Uptake of interventions, outcomes and challenges in caring for HIV-exposed infants in Kingston, Jamaica.West Indian Med J. 2004 Oct; 53(5):308-14.WI
In a few Caribbean islands, prevention of mother-to-child transmission (pMTCT) of HIV with zidovudine prophylaxis has reduced transmission rates from 27 - 44% to 5.5 - 9 %.
To highlight the uptake of interventions, preliminary outcomes and challenges in caring for HIV-exposed infants in a pMTCT HIVprogramme in a resource-limited setting.

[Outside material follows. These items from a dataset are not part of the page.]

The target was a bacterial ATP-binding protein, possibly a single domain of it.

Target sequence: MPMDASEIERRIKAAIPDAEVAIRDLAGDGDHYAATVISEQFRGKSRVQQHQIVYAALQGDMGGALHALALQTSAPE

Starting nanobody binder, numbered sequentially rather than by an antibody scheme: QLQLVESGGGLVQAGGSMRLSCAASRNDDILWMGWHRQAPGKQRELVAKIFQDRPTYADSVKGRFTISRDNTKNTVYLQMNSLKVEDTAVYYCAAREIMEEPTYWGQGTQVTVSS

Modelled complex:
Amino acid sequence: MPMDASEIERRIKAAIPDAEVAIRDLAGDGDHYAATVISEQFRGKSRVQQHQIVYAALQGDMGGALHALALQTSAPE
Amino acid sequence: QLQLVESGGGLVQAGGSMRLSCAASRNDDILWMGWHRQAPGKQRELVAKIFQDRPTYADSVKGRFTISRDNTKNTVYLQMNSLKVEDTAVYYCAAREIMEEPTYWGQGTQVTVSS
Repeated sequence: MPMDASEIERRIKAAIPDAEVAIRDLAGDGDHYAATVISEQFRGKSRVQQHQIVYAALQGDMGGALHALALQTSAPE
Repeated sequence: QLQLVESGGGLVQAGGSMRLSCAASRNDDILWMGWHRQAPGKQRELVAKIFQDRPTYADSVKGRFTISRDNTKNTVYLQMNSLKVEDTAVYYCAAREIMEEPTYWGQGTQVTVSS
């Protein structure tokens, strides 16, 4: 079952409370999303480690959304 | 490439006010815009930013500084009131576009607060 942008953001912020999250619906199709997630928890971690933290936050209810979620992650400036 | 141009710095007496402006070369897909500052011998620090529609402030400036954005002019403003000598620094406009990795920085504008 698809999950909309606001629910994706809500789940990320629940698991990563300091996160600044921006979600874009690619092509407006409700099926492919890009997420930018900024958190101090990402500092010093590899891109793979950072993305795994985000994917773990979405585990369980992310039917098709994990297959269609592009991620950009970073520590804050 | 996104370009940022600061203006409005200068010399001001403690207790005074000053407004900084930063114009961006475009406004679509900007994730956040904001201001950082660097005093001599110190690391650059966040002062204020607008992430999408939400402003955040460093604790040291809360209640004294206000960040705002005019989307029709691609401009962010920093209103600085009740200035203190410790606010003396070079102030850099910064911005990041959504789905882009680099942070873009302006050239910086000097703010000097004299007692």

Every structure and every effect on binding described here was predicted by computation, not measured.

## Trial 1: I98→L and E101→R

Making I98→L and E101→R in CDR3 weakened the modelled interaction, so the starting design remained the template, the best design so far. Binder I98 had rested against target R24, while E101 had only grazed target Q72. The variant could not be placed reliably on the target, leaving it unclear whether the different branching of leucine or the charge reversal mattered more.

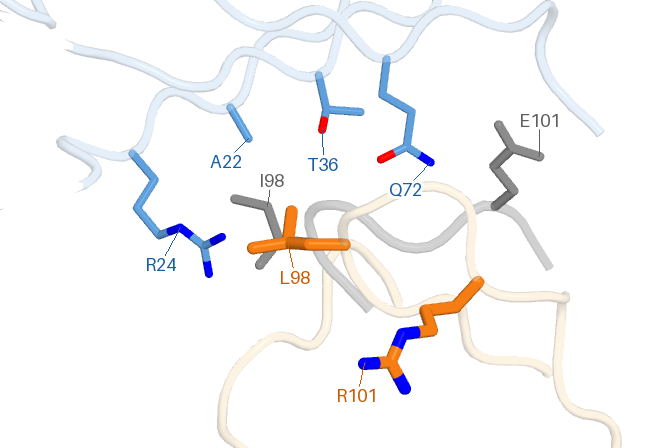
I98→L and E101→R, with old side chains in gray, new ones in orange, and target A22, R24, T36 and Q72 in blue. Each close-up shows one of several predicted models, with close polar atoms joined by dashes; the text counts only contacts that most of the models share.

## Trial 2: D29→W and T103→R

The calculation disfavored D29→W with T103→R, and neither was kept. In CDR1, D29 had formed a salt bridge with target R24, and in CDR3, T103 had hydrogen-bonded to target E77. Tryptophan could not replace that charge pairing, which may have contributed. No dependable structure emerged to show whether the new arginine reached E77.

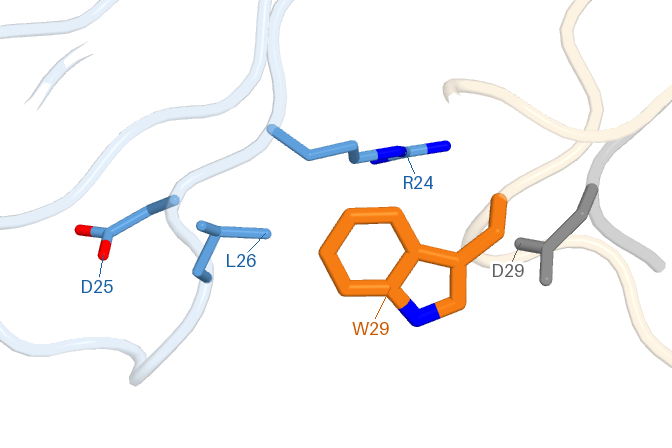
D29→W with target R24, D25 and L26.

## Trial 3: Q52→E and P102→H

A cohort of HIV-infected pregnant women were identified at the leading maternity centres in Greater Kingston through HIV counselling and testing and enrolled in the Kingston Paediatric and Perinatal HIV/AIDS Programme. Antiretroviralprophylaxis with zidovudine or nevirapine was given to the HIV-positive women and their newborns along with formula feeding. Some infants were enrolled retrospectively and followed irrespective of whether they had or had not received antiretroviral prophylaxis. A multidisciplinary team at the paediatric centres supervised protocol-driven management of the infants. Infants were followed for clinical progress and definitive HIV-infection status was to be confirmed at 18 months of age by ELISA or the Determine Rapid Test.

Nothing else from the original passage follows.